Survey of the main phases of the life-cycle of analytics, including information requirements determination, data acquisition, analysis with descriptive, predictive, and prescriptive models, visualization, analysis presentation, and delivery. Hands-on practice with creating visualization and dashboards and with using data mining tools to analyze data. Prerequisites: BAN 611 or MBA 511 or MBA 611.

BAN 664A. Data Management for Analytics. 3 Hours

Phases in creating relational databases systems for collecting, storing, and extracting data for business analysis including use of the Structured Query Language (SQL). Data quality issues. Steps in creating and operating a data warehouse, including multi-dimensional modeling, extracting, transforming, and loading data for business analysis. Prerequisites: BAN 661A.

BAN 667A. Advanced Business Intelligence. 3 Hours

The role of business intelligence in setting and achieving organizational goals. How business intelligence supports different types of organizational decisions making. Tools and analytical methods for acquiring business intelligence, including statistical methods, data mining, visualizations, and programming for analytics. Methods and organizational structures for implementing business intelligence in own organization, including maturity assessments, roadmaps, and business intelligence excellence centers. Prerequisites: MIS 661 or BAN 661. Corequisites: MBA 663A or BAN 663.

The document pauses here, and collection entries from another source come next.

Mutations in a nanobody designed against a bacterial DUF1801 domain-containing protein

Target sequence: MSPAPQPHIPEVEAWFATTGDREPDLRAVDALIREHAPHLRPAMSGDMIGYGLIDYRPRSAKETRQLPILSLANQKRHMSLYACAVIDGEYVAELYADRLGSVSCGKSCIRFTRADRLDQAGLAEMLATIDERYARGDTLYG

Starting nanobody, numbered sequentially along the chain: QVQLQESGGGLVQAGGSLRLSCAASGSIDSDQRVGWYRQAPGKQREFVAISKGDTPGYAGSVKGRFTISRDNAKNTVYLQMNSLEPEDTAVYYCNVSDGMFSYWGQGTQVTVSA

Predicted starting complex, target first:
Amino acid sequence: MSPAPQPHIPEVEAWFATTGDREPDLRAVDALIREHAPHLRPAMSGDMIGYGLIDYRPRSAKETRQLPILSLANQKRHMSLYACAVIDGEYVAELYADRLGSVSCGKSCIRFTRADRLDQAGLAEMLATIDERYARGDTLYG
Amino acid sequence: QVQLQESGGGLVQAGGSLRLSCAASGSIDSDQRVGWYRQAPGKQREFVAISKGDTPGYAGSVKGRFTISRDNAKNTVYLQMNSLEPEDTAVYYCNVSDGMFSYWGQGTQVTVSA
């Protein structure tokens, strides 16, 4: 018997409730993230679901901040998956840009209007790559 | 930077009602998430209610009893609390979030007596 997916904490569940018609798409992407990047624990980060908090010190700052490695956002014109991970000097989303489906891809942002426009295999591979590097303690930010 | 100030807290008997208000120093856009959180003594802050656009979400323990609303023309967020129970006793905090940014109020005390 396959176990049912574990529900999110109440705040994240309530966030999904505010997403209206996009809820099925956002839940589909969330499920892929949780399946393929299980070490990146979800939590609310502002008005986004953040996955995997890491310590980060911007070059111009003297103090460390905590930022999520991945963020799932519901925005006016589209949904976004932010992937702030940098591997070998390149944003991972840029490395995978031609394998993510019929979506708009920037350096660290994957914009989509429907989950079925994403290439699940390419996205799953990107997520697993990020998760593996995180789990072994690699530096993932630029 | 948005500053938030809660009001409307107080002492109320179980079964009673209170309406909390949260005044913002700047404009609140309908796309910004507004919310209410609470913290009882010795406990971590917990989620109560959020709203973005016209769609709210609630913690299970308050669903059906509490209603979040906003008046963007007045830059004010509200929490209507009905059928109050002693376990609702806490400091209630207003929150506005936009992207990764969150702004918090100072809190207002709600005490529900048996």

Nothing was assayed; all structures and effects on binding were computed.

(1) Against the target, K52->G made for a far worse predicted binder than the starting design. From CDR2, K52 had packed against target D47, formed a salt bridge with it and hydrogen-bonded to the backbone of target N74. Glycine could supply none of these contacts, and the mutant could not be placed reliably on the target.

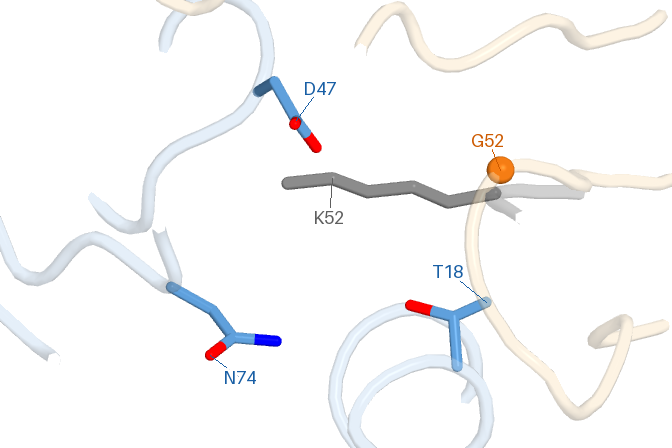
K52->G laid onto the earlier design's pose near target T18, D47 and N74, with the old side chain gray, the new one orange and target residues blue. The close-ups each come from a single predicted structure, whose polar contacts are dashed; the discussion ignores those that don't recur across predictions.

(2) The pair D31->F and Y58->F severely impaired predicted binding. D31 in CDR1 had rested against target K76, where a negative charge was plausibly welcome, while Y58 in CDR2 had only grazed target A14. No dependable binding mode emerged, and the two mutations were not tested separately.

BAN 668A. Special Topics in Data Analytics. 3 Hours

Selected advanced business intelligence and data analytics topics, e.g., big data, social network analysis, web (social media) analytics, text analytics, text scraping and others, as applied to business scenarios. Seminar-based or survey-based course. Project intensive. Prerequisites: MIS 661A or BAN 661A, MIS 664A or BAN 664A and MIS 667A or BAN 667A.

BAN 710. Capstone Project in Analytics. 3 Hours

Application of business analytics knowledge and skills with real-world projects or actual firms, student teams, project planning and implementation, presenting a management-style report of results and benefits. Prerequisites: BAN 614, BAN 618, MIS 667A, BAN 615 or MBA 615B.

BAN 791. Business Analytics. 1.5 Hour

The role of Business Analytics in providing support for business decisions, particularly an overall framework for analyses involving mathematical models. Emphasis on optimization and descriptive modeling utilizing analysis techniques such as linear programming, integer and binary programming, and simulation modeling. Focus on the application of such techniques to business decisions with cases. Use of spreadsheets (e.g., Excel) to implement analytic models. Prerequisites: MBA 511 or MBA 611 or BAN 611.